▶ [Data to use]:
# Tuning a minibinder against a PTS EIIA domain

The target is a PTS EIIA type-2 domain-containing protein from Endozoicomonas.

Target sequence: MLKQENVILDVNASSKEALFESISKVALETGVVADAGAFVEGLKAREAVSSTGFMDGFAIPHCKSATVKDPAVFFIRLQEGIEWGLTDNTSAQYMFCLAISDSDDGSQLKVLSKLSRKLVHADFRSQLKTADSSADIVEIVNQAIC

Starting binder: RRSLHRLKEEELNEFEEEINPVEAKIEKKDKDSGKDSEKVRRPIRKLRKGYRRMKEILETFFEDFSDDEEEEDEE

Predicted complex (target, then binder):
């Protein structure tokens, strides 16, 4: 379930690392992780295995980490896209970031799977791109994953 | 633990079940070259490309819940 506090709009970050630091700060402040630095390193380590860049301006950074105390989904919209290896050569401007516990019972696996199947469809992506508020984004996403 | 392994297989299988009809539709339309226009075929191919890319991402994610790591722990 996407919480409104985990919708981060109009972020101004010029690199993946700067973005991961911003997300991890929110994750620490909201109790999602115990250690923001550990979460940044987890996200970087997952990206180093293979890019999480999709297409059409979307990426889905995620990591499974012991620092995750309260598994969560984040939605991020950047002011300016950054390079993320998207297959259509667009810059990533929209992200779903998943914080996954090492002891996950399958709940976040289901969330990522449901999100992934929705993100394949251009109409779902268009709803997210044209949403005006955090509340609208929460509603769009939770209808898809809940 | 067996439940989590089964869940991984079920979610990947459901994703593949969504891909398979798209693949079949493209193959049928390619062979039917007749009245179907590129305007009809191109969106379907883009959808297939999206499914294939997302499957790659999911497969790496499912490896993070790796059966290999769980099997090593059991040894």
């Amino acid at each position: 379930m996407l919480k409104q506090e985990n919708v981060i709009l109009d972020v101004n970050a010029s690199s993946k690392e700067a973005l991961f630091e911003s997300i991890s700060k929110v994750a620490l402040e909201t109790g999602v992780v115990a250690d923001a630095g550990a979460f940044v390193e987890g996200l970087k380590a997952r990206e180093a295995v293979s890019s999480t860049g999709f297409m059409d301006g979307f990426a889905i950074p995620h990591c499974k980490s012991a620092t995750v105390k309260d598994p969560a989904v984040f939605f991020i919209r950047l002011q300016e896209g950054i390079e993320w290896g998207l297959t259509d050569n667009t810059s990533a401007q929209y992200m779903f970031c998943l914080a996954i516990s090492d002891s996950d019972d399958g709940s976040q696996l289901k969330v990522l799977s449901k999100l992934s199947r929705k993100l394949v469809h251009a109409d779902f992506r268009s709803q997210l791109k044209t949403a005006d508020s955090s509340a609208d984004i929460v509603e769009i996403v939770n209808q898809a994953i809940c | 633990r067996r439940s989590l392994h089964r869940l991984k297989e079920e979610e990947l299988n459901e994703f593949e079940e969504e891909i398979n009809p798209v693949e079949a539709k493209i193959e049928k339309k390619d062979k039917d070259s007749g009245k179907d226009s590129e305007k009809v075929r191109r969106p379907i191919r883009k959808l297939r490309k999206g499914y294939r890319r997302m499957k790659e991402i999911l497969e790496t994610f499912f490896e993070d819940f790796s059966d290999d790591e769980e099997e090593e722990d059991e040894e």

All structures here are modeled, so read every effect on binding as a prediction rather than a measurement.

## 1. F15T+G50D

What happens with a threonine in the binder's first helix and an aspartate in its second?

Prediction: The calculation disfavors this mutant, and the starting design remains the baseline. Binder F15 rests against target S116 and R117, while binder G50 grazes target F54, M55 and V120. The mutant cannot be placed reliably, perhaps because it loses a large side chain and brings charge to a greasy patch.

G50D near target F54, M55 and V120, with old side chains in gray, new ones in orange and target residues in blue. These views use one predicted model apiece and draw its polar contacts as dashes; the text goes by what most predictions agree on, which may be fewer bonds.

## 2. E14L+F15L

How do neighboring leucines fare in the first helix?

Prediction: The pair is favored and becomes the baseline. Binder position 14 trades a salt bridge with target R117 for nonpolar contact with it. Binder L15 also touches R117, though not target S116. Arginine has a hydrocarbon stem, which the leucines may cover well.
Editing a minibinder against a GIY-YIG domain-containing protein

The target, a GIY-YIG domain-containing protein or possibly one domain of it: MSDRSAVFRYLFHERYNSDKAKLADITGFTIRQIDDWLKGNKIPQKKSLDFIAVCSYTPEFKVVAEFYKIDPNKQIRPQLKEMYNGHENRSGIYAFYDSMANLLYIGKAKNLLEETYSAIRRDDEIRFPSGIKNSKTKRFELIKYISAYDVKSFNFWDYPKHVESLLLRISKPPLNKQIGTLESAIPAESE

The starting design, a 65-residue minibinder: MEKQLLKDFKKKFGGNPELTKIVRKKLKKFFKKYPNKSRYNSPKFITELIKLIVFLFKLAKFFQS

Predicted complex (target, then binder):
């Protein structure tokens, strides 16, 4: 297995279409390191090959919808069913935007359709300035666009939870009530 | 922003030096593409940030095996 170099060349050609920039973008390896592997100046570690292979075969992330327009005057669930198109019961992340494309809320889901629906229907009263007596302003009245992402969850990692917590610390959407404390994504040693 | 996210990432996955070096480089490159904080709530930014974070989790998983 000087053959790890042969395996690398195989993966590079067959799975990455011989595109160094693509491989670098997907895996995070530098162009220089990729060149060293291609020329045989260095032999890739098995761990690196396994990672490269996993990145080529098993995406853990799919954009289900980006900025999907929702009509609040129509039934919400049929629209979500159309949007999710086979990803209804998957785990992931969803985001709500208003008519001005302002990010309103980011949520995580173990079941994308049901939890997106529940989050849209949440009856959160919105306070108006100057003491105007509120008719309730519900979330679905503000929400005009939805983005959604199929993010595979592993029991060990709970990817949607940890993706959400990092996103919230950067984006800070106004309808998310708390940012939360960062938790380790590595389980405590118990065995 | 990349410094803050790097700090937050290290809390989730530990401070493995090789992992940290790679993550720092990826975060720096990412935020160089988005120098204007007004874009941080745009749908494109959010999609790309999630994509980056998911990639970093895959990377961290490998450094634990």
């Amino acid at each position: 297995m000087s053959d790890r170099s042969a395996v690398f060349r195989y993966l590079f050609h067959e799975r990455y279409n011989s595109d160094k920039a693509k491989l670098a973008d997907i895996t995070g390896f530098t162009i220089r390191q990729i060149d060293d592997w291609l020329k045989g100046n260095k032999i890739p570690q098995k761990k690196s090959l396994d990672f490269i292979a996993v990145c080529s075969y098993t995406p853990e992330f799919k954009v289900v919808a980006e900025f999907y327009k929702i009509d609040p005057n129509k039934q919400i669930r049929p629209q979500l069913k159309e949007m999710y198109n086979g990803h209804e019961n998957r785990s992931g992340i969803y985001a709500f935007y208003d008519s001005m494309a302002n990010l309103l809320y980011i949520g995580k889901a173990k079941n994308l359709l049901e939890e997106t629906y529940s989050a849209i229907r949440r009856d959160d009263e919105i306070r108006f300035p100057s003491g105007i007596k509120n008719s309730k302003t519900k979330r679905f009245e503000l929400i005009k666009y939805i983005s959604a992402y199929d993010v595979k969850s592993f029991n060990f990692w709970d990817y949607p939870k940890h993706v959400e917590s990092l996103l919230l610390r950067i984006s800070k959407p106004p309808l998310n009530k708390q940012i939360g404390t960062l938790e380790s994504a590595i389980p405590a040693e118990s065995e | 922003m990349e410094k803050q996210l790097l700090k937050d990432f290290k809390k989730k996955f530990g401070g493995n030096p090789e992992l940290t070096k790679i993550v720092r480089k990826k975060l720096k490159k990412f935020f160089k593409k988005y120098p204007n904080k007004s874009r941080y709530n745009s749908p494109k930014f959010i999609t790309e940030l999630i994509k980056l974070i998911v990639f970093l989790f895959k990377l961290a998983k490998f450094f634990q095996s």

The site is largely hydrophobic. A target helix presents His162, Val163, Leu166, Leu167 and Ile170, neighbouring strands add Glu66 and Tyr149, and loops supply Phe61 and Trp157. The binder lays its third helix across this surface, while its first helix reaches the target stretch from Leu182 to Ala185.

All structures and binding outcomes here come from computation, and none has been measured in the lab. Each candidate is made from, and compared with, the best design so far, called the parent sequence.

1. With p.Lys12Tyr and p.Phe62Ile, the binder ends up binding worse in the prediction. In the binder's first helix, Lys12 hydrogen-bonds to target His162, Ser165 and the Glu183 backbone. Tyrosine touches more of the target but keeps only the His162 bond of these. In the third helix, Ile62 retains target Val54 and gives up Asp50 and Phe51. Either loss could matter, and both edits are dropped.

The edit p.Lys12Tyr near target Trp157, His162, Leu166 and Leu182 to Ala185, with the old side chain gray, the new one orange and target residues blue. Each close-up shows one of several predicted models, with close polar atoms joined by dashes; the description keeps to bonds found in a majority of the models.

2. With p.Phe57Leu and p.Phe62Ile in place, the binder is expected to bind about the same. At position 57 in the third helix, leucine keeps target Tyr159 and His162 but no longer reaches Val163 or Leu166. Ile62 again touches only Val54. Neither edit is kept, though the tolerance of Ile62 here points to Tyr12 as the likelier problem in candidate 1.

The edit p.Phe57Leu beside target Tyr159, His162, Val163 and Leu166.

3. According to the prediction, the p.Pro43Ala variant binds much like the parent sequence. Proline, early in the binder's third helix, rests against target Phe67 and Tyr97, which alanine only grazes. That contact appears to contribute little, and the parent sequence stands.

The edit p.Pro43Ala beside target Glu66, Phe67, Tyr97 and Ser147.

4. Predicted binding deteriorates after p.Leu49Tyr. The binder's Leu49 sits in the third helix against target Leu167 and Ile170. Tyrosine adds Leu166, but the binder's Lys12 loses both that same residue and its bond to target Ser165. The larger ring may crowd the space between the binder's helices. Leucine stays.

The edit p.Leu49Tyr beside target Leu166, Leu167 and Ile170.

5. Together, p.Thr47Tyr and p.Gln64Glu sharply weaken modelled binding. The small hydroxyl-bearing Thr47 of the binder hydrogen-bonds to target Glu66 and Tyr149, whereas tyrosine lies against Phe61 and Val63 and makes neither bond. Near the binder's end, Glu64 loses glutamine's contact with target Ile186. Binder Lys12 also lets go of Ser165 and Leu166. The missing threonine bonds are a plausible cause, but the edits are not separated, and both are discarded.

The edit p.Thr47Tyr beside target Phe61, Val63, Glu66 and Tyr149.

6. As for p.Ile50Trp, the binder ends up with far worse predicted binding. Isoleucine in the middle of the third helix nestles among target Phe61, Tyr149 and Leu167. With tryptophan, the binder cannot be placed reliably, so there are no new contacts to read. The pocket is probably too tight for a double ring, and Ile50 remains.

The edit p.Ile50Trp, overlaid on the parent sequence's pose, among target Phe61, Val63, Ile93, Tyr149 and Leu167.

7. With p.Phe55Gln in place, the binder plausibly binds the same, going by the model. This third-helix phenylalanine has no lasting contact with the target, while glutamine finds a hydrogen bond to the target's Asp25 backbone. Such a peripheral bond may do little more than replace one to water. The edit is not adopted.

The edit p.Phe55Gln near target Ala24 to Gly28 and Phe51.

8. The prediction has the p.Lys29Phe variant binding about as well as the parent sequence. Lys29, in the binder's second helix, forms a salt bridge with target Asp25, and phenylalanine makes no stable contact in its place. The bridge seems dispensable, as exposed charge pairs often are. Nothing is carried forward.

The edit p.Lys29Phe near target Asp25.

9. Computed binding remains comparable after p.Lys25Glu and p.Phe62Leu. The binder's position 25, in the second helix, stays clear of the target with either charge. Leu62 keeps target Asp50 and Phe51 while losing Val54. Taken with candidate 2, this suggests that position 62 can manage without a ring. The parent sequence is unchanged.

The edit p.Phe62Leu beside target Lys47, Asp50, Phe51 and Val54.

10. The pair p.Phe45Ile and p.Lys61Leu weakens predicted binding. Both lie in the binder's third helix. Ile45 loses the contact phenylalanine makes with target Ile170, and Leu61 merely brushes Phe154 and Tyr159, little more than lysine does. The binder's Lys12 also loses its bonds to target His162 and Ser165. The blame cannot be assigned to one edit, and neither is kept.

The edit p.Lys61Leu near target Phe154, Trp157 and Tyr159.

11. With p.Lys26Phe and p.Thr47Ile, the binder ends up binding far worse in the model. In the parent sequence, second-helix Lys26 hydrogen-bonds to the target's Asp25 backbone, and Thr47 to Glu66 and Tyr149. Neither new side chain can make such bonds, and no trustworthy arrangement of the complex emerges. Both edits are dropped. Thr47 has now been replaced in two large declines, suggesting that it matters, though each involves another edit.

▶ [What the exercise asks]: Your answer should be the lines of the listing above between the line holding "The edit p.Phe55Gln" and the line holding "The edit p.Phe62Leu", inclusive, restated word for word and alone.

▶ [Solution]:
The edit p.Phe55Gln near target Ala24 to Gly28 and Phe51.

8. The prediction has the p.Lys29Phe variant binding about as well as the parent sequence. Lys29, in the binder's second helix, forms a salt bridge with target Asp25, and phenylalanine makes no stable contact in its place. The bridge seems dispensable, as exposed charge pairs often are. Nothing is carried forward.

The edit p.Lys29Phe near target Asp25.

9. Computed binding remains comparable after p.Lys25Glu and p.Phe62Leu. The binder's position 25, in the second helix, stays clear of the target with either charge. Leu62 keeps target Asp50 and Phe51 while losing Val54. Taken with candidate 2, this suggests that position 62 can manage without a ring. The parent sequence is unchanged.

The edit p.Phe62Leu beside target Lys47, Asp50, Phe51 and Val54.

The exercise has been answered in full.